Records drawn from a dataset:
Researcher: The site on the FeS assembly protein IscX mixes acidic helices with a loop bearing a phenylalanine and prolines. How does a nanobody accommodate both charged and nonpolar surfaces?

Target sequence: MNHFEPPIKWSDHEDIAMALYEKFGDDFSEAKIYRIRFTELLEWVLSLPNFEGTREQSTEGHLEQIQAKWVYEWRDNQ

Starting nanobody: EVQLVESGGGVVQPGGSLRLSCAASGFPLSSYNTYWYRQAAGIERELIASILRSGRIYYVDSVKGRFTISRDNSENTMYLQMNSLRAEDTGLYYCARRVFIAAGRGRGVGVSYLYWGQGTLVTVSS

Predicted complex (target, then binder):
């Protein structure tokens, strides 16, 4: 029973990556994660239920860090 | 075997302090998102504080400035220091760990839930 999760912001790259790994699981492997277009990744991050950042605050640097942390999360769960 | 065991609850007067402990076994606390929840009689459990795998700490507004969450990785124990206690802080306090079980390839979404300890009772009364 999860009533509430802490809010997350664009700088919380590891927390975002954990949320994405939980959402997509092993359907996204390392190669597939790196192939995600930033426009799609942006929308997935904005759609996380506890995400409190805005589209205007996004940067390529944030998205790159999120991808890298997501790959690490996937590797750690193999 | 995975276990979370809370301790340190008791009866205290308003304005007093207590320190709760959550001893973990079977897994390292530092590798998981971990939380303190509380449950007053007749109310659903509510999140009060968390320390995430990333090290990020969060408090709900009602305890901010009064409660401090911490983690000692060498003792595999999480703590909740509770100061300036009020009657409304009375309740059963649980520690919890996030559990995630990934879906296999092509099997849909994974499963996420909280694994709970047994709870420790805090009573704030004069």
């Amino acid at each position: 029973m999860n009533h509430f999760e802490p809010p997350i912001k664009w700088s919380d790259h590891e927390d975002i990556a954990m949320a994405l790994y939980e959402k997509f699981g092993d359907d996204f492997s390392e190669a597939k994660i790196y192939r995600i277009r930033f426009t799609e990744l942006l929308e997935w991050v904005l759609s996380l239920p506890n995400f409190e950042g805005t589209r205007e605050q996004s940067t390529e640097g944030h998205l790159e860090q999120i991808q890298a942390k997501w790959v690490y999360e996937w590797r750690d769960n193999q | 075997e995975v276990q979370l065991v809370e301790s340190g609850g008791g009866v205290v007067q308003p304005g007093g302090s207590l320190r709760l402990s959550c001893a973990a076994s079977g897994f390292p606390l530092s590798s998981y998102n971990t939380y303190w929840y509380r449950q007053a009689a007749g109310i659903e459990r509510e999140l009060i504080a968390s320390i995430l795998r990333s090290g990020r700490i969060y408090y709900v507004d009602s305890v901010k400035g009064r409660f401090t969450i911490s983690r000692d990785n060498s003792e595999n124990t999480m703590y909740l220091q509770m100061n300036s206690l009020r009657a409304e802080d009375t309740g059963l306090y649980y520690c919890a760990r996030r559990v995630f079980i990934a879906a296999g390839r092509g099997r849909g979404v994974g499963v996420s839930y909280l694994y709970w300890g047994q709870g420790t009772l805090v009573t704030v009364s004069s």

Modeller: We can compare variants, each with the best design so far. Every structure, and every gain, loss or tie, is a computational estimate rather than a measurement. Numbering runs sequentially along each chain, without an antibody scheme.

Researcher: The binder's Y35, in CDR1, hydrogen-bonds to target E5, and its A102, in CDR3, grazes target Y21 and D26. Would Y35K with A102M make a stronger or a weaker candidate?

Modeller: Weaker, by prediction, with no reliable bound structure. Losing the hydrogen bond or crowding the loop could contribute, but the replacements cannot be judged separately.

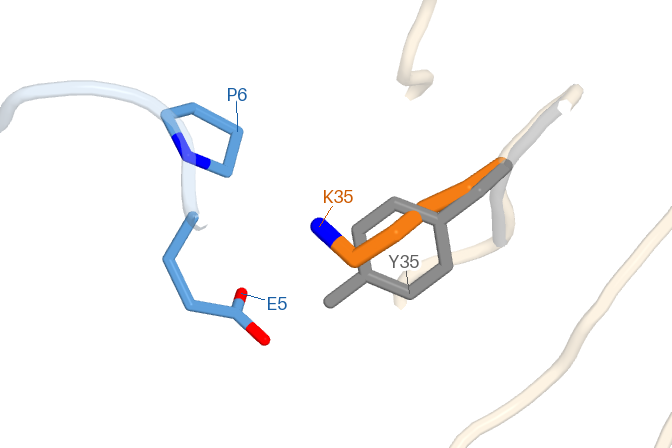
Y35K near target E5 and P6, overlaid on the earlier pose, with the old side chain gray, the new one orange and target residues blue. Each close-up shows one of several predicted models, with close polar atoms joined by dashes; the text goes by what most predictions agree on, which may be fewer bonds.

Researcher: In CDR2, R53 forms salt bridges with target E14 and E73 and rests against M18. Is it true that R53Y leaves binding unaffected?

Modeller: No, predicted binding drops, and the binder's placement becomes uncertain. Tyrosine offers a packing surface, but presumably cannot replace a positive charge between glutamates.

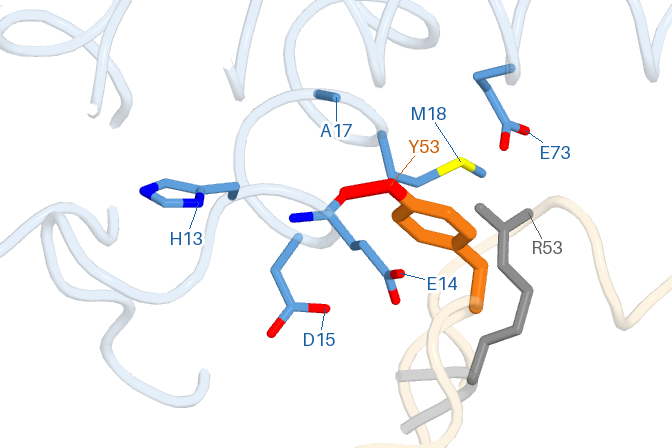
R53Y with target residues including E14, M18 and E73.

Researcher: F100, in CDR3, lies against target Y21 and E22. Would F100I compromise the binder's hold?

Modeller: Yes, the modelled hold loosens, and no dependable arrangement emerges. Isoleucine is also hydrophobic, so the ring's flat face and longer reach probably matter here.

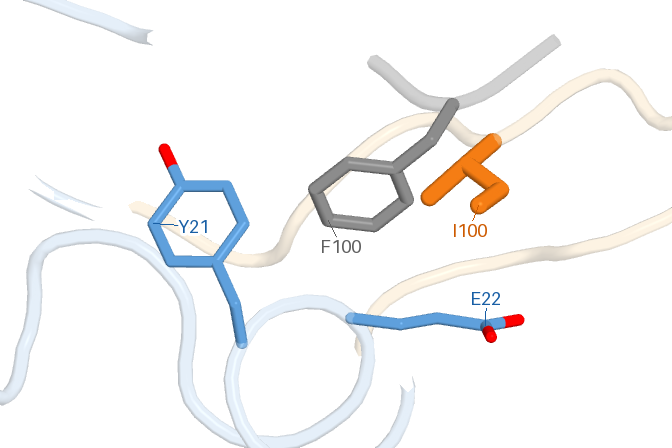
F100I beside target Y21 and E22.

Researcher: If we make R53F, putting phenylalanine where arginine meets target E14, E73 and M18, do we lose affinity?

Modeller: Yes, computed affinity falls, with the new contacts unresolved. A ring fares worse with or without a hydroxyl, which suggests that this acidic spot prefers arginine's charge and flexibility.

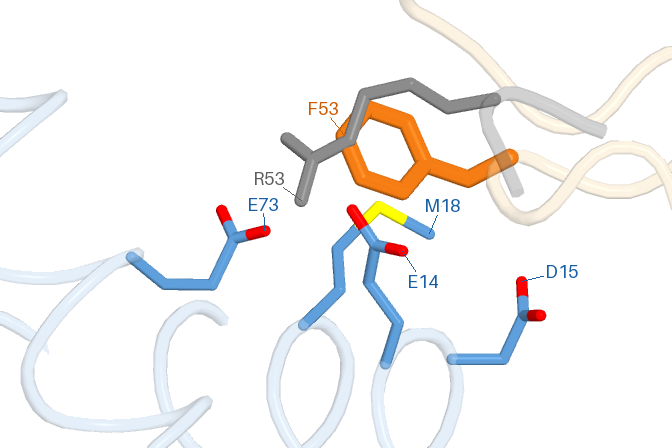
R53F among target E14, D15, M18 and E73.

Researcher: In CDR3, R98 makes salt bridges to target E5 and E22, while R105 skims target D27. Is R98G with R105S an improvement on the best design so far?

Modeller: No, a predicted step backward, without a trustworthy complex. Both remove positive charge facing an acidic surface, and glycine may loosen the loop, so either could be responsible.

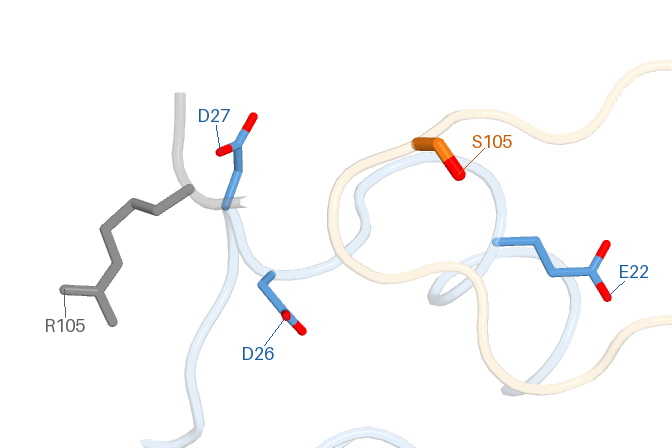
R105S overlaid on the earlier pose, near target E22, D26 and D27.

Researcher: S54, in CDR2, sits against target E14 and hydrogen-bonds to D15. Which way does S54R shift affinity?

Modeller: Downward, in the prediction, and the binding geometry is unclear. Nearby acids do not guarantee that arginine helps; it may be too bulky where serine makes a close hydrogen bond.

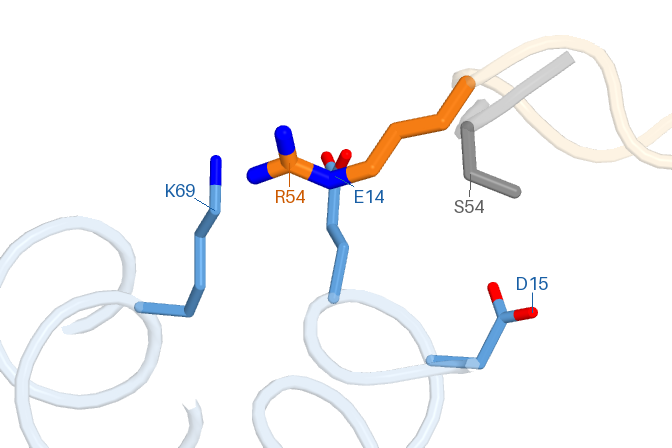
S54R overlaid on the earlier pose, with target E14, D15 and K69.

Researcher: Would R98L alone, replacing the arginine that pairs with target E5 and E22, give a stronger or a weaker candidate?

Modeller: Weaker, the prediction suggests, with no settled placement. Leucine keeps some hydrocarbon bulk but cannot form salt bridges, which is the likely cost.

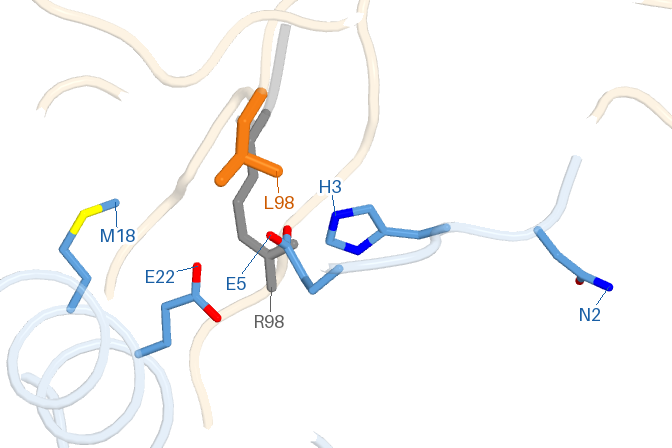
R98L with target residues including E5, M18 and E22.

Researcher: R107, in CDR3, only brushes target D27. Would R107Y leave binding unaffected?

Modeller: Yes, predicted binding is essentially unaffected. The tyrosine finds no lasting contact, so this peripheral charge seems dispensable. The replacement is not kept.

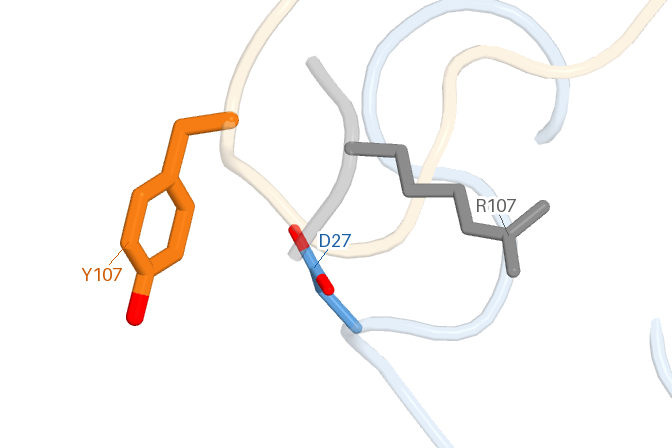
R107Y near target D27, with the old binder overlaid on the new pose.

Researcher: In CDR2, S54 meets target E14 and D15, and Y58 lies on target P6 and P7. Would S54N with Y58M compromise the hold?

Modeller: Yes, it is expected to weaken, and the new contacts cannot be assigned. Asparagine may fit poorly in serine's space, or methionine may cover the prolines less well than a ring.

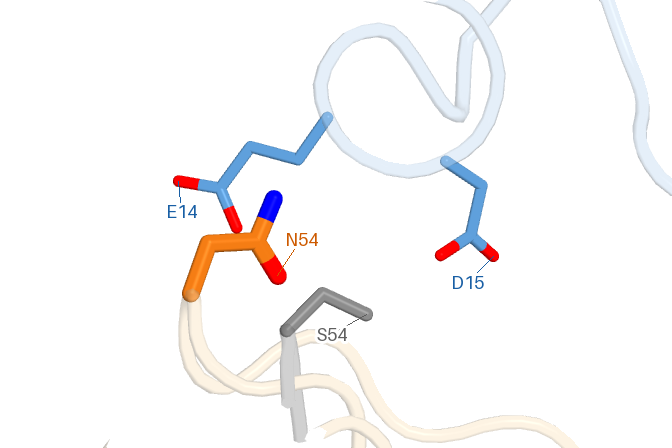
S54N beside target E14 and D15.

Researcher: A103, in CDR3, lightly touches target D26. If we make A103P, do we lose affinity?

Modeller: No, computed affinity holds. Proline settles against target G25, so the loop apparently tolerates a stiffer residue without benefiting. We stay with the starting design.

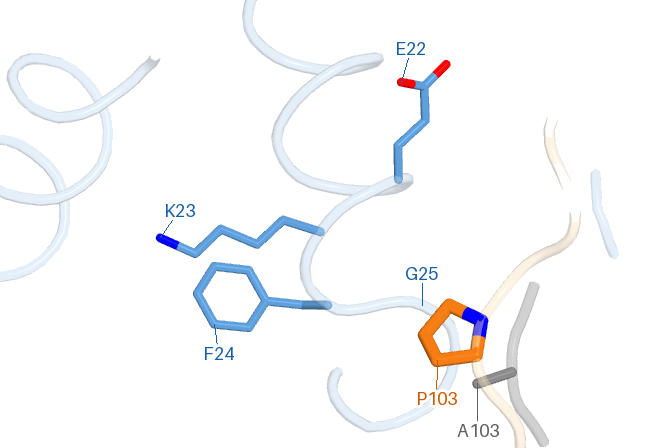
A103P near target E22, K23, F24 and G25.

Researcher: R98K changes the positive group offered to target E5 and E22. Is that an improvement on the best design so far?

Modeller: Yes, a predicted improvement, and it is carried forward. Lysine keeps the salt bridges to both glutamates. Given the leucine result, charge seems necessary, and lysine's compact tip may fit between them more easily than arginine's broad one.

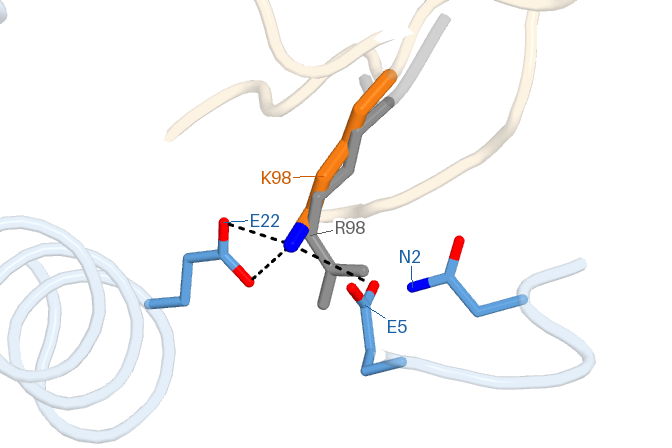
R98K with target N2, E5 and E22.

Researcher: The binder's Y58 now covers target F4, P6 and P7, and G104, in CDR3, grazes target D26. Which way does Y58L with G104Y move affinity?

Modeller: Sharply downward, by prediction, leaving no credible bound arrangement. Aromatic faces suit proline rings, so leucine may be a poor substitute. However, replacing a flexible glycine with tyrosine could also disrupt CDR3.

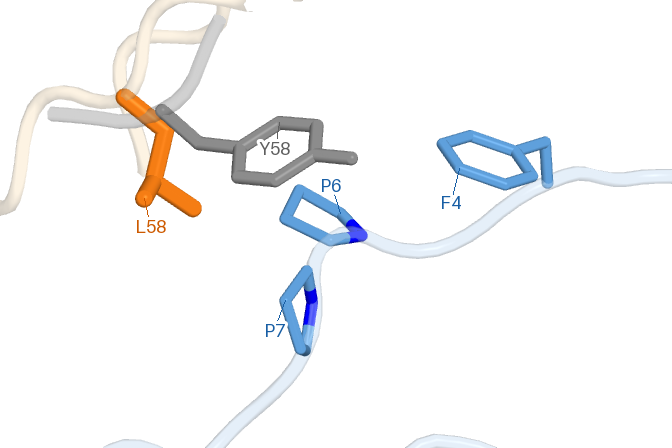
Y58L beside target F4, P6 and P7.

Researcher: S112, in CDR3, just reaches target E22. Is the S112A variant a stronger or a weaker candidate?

- [EXERCISE AIM]:
Set down exactly the lines above, from the line containing "Modeller: Weaker, the" through the line containing "A103P near target E22, K23, F24 and G25.". Skip the pictures.

- [TASK RESULT]:
Modeller: Weaker, the prediction suggests, with no settled placement. Leucine keeps some hydrocarbon bulk but cannot form salt bridges, which is the likely cost.

R98L with target residues including E5, M18 and E22.

Researcher: R107, in CDR3, only brushes target D27. Would R107Y leave binding unaffected?

Modeller: Yes, predicted binding is essentially unaffected. The tyrosine finds no lasting contact, so this peripheral charge seems dispensable. The replacement is not kept.

R107Y near target D27, with the old binder overlaid on the new pose.

Researcher: In CDR2, S54 meets target E14 and D15, and Y58 lies on target P6 and P7. Would S54N with Y58M compromise the hold?

Modeller: Yes, it is expected to weaken, and the new contacts cannot be assigned. Asparagine may fit poorly in serine's space, or methionine may cover the prolines less well than a ring.

S54N beside target E14 and D15.

Researcher: A103, in CDR3, lightly touches target D26. If we make A103P, do we lose affinity?

Modeller: No, computed affinity holds. Proline settles against target G25, so the loop apparently tolerates a stiffer residue without benefiting. We stay with the starting design.

A103P near target E22, K23, F24 and G25.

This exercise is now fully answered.